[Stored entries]
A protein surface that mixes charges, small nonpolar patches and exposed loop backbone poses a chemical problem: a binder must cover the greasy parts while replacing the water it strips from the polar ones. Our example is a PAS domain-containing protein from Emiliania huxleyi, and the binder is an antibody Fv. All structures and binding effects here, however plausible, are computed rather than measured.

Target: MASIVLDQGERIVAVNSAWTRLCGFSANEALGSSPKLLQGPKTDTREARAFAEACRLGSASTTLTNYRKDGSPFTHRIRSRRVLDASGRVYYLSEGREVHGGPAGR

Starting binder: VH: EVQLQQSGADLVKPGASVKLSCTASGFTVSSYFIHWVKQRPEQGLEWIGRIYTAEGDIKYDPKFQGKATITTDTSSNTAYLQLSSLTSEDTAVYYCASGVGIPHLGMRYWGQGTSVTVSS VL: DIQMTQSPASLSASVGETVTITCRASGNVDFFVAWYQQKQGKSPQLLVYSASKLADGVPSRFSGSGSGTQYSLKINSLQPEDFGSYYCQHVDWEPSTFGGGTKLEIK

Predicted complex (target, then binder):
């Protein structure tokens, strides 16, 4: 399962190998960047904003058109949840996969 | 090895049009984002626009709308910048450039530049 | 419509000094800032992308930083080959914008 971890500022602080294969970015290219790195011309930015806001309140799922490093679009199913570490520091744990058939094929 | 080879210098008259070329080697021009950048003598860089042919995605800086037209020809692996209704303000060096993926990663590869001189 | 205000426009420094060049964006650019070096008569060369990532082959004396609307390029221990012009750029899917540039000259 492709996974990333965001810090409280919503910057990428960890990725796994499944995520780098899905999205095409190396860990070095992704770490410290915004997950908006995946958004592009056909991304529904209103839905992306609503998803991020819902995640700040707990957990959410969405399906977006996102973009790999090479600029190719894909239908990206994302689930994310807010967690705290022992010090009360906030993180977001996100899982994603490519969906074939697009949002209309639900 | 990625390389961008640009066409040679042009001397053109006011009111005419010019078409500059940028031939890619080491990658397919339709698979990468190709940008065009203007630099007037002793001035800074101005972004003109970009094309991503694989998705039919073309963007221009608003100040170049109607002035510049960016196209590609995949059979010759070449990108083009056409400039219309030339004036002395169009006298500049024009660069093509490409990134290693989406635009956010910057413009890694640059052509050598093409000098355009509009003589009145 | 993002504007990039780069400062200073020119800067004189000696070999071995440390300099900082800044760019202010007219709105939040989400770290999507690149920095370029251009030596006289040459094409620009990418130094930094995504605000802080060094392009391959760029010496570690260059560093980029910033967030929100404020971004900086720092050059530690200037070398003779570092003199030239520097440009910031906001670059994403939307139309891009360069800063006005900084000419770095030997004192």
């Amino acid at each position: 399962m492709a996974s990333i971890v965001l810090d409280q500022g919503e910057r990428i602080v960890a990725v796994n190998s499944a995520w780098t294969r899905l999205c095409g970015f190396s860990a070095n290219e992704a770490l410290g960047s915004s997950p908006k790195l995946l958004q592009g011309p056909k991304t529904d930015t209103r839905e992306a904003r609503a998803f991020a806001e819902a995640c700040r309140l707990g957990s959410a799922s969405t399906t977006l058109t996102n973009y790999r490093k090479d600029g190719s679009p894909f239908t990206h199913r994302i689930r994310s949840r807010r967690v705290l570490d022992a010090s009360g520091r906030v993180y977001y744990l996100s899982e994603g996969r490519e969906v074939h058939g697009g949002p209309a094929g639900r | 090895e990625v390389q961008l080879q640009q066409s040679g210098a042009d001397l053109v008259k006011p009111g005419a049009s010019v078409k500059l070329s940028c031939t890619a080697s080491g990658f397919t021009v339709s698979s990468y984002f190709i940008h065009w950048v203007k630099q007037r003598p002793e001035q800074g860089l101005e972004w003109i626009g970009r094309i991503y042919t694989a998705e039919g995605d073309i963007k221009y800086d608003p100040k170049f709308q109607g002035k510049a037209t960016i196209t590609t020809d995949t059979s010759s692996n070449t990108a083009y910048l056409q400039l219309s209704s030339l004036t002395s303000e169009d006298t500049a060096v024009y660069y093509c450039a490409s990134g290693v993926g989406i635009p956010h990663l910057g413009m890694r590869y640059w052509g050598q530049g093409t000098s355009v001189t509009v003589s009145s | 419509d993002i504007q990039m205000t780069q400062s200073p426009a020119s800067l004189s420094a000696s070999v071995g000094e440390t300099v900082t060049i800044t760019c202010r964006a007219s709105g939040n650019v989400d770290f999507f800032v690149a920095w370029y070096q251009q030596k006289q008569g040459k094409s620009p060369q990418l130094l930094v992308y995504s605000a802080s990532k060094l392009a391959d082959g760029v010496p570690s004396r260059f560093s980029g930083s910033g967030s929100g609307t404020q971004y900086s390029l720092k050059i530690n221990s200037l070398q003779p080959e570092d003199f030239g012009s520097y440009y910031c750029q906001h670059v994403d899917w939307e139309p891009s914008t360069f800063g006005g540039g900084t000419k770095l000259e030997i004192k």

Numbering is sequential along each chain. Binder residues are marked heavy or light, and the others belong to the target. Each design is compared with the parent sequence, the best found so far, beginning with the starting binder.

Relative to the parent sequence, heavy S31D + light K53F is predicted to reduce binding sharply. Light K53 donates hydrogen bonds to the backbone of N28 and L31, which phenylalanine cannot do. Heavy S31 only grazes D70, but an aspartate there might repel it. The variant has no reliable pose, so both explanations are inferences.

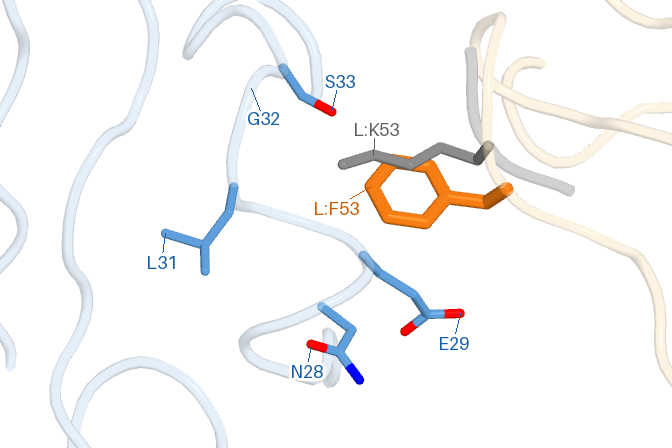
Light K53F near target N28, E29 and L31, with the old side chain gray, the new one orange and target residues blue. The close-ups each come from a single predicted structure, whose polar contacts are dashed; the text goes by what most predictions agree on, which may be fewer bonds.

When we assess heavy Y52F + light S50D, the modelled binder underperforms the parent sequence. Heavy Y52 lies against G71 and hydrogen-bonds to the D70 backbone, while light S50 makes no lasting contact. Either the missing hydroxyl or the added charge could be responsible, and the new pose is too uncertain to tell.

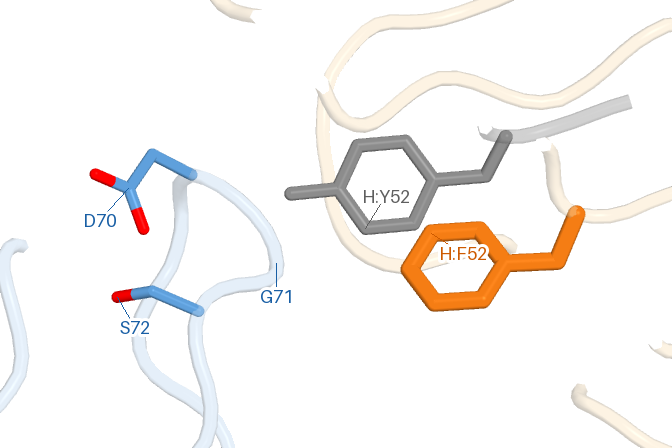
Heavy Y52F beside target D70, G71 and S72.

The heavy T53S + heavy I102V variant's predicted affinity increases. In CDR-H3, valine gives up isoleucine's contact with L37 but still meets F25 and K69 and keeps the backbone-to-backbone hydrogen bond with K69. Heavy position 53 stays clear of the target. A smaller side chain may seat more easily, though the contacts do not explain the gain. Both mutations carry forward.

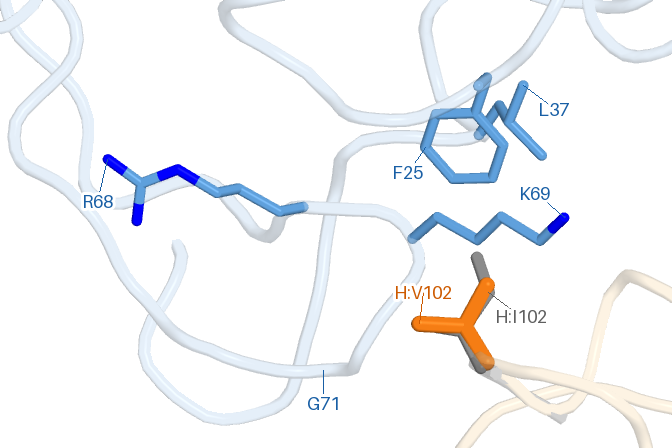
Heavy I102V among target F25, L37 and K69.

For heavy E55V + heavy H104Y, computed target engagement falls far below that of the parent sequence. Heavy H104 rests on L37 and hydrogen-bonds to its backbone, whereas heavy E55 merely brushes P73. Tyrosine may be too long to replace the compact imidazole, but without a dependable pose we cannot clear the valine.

* **INSTRUCTIONS TO FOLLOW**
Output the lines above in full and exactly. Leave out every picture.

* **ANSWER TO THE PROBLEM**
A protein surface that mixes charges, small nonpolar patches and exposed loop backbone poses a chemical problem: a binder must cover the greasy parts while replacing the water it strips from the polar ones. Our example is a PAS domain-containing protein from Emiliania huxleyi, and the binder is an antibody Fv. All structures and binding effects here, however plausible, are computed rather than measured.

Target: MASIVLDQGERIVAVNSAWTRLCGFSANEALGSSPKLLQGPKTDTREARAFAEACRLGSASTTLTNYRKDGSPFTHRIRSRRVLDASGRVYYLSEGREVHGGPAGR

Starting binder: VH: EVQLQQSGADLVKPGASVKLSCTASGFTVSSYFIHWVKQRPEQGLEWIGRIYTAEGDIKYDPKFQGKATITTDTSSNTAYLQLSSLTSEDTAVYYCASGVGIPHLGMRYWGQGTSVTVSS VL: DIQMTQSPASLSASVGETVTITCRASGNVDFFVAWYQQKQGKSPQLLVYSASKLADGVPSRFSGSGSGTQYSLKINSLQPEDFGSYYCQHVDWEPSTFGGGTKLEIK

Predicted complex (target, then binder):
């Protein structure tokens, strides 16, 4: 399962190998960047904003058109949840996969 | 090895049009984002626009709308910048450039530049 | 419509000094800032992308930083080959914008 971890500022602080294969970015290219790195011309930015806001309140799922490093679009199913570490520091744990058939094929 | 080879210098008259070329080697021009950048003598860089042919995605800086037209020809692996209704303000060096993926990663590869001189 | 205000426009420094060049964006650019070096008569060369990532082959004396609307390029221990012009750029899917540039000259 492709996974990333965001810090409280919503910057990428960890990725796994499944995520780098899905999205095409190396860990070095992704770490410290915004997950908006995946958004592009056909991304529904209103839905992306609503998803991020819902995640700040707990957990959410969405399906977006996102973009790999090479600029190719894909239908990206994302689930994310807010967690705290022992010090009360906030993180977001996100899982994603490519969906074939697009949002209309639900 | 990625390389961008640009066409040679042009001397053109006011009111005419010019078409500059940028031939890619080491990658397919339709698979990468190709940008065009203007630099007037002793001035800074101005972004003109970009094309991503694989998705039919073309963007221009608003100040170049109607002035510049960016196209590609995949059979010759070449990108083009056409400039219309030339004036002395169009006298500049024009660069093509490409990134290693989406635009956010910057413009890694640059052509050598093409000098355009509009003589009145 | 993002504007990039780069400062200073020119800067004189000696070999071995440390300099900082800044760019202010007219709105939040989400770290999507690149920095370029251009030596006289040459094409620009990418130094930094995504605000802080060094392009391959760029010496570690260059560093980029910033967030929100404020971004900086720092050059530690200037070398003779570092003199030239520097440009910031906001670059994403939307139309891009360069800063006005900084000419770095030997004192």
């Amino acid at each position: 399962m492709a996974s990333i971890v965001l810090d409280q500022g919503e910057r990428i602080v960890a990725v796994n190998s499944a995520w780098t294969r899905l999205c095409g970015f190396s860990a070095n290219e992704a770490l410290g960047s915004s997950p908006k790195l995946l958004q592009g011309p056909k991304t529904d930015t209103r839905e992306a904003r609503a998803f991020a806001e819902a995640c700040r309140l707990g957990s959410a799922s969405t399906t977006l058109t996102n973009y790999r490093k090479d600029g190719s679009p894909f239908t990206h199913r994302i689930r994310s949840r807010r967690v705290l570490d022992a010090s009360g520091r906030v993180y977001y744990l996100s899982e994603g996969r490519e969906v074939h058939g697009g949002p209309a094929g639900r | 090895e990625v390389q961008l080879q640009q066409s040679g210098a042009d001397l053109v008259k006011p009111g005419a049009s010019v078409k500059l070329s940028c031939t890619a080697s080491g990658f397919t021009v339709s698979s990468y984002f190709i940008h065009w950048v203007k630099q007037r003598p002793e001035q800074g860089l101005e972004w003109i626009g970009r094309i991503y042919t694989a998705e039919g995605d073309i963007k221009y800086d608003p100040k170049f709308q109607g002035k510049a037209t960016i196209t590609t020809d995949t059979s010759s692996n070449t990108a083009y910048l056409q400039l219309s209704s030339l004036t002395s303000e169009d006298t500049a060096v024009y660069y093509c450039a490409s990134g290693v993926g989406i635009p956010h990663l910057g413009m890694r590869y640059w052509g050598q530049g093409t000098s355009v001189t509009v003589s009145s | 419509d993002i504007q990039m205000t780069q400062s200073p426009a020119s800067l004189s420094a000696s070999v071995g000094e440390t300099v900082t060049i800044t760019c202010r964006a007219s709105g939040n650019v989400d770290f999507f800032v690149a920095w370029y070096q251009q030596k006289q008569g040459k094409s620009p060369q990418l130094l930094v992308y995504s605000a802080s990532k060094l392009a391959d082959g760029v010496p570690s004396r260059f560093s980029g930083s910033g967030s929100g609307t404020q971004y900086s390029l720092k050059i530690n221990s200037l070398q003779p080959e570092d003199f030239g012009s520097y440009y910031c750029q906001h670059v994403d899917w939307e139309p891009s914008t360069f800063g006005g540039g900084t000419k770095l000259e030997i004192k």

Numbering is sequential along each chain. Binder residues are marked heavy or light, and the others belong to the target. Each design is compared with the parent sequence, the best found so far, beginning with the starting binder.

Relative to the parent sequence, heavy S31D + light K53F is predicted to reduce binding sharply. Light K53 donates hydrogen bonds to the backbone of N28 and L31, which phenylalanine cannot do. Heavy S31 only grazes D70, but an aspartate there might repel it. The variant has no reliable pose, so both explanations are inferences.

Light K53F near target N28, E29 and L31, with the old side chain gray, the new one orange and target residues blue. The close-ups each come from a single predicted structure, whose polar contacts are dashed; the text goes by what most predictions agree on, which may be fewer bonds.

When we assess heavy Y52F + light S50D, the modelled binder underperforms the parent sequence. Heavy Y52 lies against G71 and hydrogen-bonds to the D70 backbone, while light S50 makes no lasting contact. Either the missing hydroxyl or the added charge could be responsible, and the new pose is too uncertain to tell.

Heavy Y52F beside target D70, G71 and S72.

The heavy T53S + heavy I102V variant's predicted affinity increases. In CDR-H3, valine gives up isoleucine's contact with L37 but still meets F25 and K69 and keeps the backbone-to-backbone hydrogen bond with K69. Heavy position 53 stays clear of the target. A smaller side chain may seat more easily, though the contacts do not explain the gain. Both mutations carry forward.

Heavy I102V among target F25, L37 and K69.

For heavy E55V + heavy H104Y, computed target engagement falls far below that of the parent sequence. Heavy H104 rests on L37 and hydrogen-bonds to its backbone, whereas heavy E55 merely brushes P73. Tyrosine may be too long to replace the compact imidazole, but without a dependable pose we cannot clear the valine.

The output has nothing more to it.